Le Paraguay projette de renforcer son rôle militaire dans la lutte contre les gangs brésiliens

L’annonce du président Abdo Benítez suscite des inquiétudes pour les libertés civiles dans un pays sorti d’un régime militaire en 1989

 

Mario Abdo Benítez a annoncé un projet de modification de la constitution du Paraguay afin de donner à l’armée un rôle plus important dans la lutte contre les gangs brésiliens de plus en plus puissants.

L’annonce a été faite jeudi (12/09) par le président paraguayen et elle a suscité des inquiétudes pour les libertés civiles dans un pays sorti d’un régime militaire en 1989. Scepticisme également, car dans tous les pays d’Amérique latine où l’armée a été appelée à la rescousse contre le banditisme, cela s’est soldé par un large échec à commencer par le Brésil.

L’annonce de Benítez intervient au lendemain de l’évasion dramatique de Jorge Samudio, présumé dirigeant du tristement célèbre cartel brésilien Commando rouge (commandement rouge).

« Nous ne pouvons plus attendre, a déclaré Abdo Benítez. Nous disposons de ressources que nous n’utilisons pas et nous devons les utiliser pour renforcer notre politique de sécurité ».

Samudio était en train d’être renvoyé en prison dans un véhicule escorté par la police après l’audience prévue à l’audience à Asunción à la dernière minute et il en a profité pour disparaître grâce à des complices.

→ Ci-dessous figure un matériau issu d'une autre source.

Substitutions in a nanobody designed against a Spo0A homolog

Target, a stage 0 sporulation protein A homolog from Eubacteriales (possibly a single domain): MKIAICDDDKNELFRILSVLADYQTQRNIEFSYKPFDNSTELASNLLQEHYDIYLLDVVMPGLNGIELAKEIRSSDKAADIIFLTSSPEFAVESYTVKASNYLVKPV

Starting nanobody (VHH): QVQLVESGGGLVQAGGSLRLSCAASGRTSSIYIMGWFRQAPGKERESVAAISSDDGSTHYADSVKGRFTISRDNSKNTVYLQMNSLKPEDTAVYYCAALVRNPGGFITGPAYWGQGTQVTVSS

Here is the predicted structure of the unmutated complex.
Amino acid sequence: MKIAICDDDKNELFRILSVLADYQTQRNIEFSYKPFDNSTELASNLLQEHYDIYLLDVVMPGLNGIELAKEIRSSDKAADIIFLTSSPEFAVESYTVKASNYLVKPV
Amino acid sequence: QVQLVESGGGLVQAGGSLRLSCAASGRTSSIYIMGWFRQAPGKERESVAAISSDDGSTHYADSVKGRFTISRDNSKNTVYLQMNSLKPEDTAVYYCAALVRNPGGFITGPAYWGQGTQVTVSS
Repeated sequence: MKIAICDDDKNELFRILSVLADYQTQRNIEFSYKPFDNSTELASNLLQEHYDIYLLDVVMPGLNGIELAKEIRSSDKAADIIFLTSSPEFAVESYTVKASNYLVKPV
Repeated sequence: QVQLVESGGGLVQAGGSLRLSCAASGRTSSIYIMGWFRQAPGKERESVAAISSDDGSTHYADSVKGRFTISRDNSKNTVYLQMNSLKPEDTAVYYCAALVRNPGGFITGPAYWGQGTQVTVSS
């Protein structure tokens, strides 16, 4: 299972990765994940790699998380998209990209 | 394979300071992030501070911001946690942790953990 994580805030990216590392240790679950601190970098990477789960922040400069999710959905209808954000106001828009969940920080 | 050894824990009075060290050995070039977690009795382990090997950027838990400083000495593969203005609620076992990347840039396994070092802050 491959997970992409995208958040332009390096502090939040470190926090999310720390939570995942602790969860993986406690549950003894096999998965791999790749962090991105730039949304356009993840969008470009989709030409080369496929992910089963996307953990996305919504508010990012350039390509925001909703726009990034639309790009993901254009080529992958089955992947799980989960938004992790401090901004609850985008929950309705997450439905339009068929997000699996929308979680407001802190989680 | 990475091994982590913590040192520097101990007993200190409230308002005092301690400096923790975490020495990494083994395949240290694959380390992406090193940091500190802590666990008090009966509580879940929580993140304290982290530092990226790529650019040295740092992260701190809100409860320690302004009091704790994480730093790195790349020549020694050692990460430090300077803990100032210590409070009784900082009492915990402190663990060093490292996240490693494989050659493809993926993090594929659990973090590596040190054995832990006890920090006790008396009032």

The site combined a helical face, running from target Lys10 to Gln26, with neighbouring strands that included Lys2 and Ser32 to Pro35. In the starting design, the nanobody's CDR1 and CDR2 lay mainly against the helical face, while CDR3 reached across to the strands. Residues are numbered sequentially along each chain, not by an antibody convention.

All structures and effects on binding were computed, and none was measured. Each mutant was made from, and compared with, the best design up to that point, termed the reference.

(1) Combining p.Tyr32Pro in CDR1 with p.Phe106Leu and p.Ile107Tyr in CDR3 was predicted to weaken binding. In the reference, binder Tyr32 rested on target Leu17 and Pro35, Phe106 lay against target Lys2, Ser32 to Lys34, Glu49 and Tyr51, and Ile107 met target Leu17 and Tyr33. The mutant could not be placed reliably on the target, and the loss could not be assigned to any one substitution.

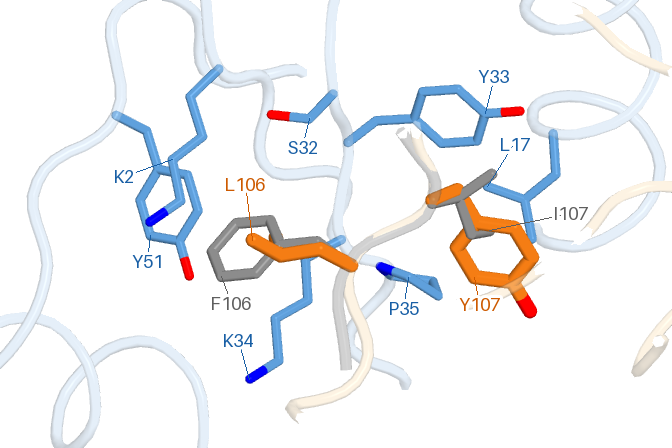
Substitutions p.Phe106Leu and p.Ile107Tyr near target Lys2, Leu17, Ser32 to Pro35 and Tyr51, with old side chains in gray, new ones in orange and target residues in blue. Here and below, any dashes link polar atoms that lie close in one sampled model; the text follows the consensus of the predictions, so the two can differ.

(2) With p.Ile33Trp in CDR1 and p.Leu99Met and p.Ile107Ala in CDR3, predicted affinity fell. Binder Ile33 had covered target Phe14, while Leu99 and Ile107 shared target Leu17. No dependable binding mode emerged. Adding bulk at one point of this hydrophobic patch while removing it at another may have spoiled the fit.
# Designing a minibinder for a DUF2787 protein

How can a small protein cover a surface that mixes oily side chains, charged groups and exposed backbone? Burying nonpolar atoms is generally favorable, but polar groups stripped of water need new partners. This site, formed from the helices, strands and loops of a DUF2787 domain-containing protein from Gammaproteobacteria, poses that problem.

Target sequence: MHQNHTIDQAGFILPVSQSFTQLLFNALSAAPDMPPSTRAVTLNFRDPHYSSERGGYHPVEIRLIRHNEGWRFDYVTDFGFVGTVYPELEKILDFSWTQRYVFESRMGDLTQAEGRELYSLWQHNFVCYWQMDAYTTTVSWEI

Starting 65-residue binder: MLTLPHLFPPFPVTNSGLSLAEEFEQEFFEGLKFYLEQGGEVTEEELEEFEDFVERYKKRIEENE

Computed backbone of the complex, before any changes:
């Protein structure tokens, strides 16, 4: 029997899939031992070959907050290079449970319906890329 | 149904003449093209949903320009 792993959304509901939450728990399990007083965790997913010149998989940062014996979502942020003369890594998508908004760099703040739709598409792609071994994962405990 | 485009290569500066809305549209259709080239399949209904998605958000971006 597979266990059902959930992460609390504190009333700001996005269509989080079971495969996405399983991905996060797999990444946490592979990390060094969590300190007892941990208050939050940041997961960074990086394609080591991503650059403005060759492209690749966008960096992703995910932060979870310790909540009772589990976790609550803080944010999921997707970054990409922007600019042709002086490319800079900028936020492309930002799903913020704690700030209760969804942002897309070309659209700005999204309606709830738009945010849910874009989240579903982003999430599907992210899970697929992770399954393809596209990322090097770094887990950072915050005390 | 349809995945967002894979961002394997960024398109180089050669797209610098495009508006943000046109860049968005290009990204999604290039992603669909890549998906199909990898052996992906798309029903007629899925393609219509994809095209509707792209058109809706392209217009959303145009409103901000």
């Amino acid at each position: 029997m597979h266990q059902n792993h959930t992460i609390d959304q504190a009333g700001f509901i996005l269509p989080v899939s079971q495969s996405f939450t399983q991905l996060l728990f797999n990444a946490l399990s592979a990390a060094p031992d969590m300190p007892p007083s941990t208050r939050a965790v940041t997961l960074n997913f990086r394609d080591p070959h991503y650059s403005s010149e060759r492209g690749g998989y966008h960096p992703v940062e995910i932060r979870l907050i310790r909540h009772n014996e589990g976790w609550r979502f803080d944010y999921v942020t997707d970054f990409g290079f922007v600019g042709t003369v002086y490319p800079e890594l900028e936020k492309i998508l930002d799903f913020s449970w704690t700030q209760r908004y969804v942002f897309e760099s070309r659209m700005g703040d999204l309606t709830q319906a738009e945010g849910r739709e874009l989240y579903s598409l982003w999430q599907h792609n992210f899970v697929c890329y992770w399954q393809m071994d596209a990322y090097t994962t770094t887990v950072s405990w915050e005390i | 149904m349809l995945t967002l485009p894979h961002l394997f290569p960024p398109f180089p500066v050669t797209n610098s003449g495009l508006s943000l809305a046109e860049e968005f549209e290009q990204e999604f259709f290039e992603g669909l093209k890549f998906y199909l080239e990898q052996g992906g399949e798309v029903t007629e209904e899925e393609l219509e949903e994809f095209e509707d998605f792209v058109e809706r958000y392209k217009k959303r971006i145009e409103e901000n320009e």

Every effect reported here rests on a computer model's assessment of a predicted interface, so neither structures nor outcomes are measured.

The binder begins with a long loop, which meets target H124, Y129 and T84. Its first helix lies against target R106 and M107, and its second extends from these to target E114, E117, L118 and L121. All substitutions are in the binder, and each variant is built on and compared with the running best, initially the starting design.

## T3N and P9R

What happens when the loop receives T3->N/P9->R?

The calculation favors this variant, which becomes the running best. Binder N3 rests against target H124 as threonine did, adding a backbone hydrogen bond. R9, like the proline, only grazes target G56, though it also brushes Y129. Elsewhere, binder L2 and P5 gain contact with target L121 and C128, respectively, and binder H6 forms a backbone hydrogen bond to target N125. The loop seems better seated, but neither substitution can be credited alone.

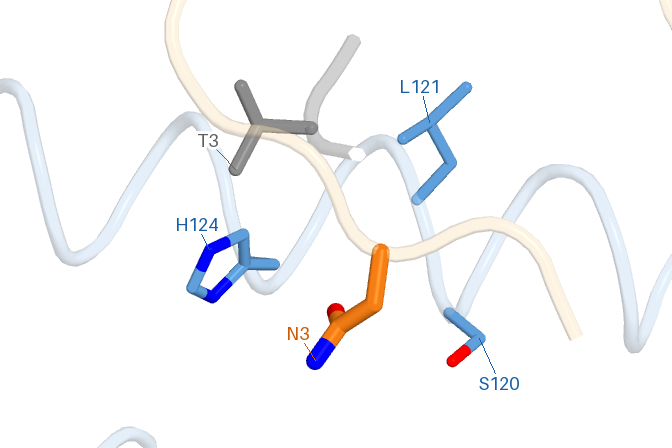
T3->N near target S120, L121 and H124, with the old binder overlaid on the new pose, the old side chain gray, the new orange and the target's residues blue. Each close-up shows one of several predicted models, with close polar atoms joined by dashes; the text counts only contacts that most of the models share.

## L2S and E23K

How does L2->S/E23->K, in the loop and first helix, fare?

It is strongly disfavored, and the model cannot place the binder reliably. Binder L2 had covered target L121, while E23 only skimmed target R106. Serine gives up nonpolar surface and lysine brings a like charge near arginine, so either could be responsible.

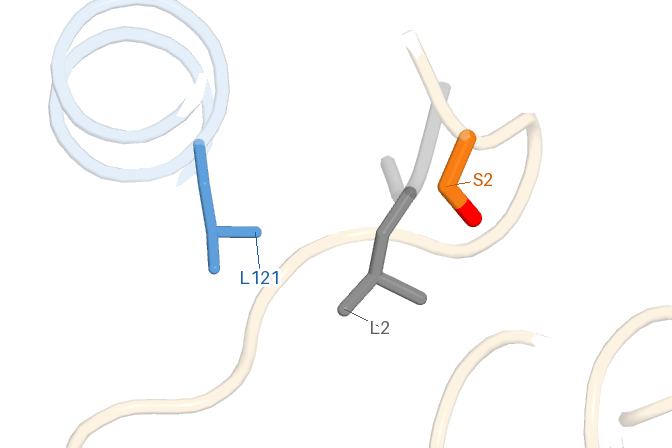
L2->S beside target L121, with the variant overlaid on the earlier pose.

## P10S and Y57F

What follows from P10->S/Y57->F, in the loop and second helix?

Des témoins ont rapporté qu’environ huit hommes armés déguisés en policiers anti-narcotiques ont ouvert le feu sur le convoi, tuant un policier et blessant deux autres fonctionnaires et un passant, avant que Samudio et les assaillants ne prennent la fuite.

Le Secrétariat national des drogues du Paraguay (SENAD) a affirmé que Samudio (un ressortissant paraguayen) était responsable de l’envoi mensuel pour 20 millions de dollars de drogue au Brésil depuis le Paraguay.

Le président du Paraguay et son épouse

Paraguay’s newly-elected President Mario Abdo Benitez of the Colorado Party and his wife Silvana Lopez Moreira wave to supporters in Asuncion, Paraguay April 22, 2018. [Photo/Agencies]

Les représentants du gouvernement ont admis que le protocole de transport des prisonniers très dangereux n’avait pas été suivi et Abdo Benítez a ensuite tweeté qu’il avait accepté la démission du ministre de la Justice et qu’il remplacerait le commandant de la police nationale.

Cette évasion s’inscrit dans une vague de violence croissante déchaînée par le Comando Vermelho et le cartel brésilien rival Primeiro Comando da Capital (PCC)) au Paraguay ces dernières années, en particulier dans les prisons extrêmement surpeuplées du pays.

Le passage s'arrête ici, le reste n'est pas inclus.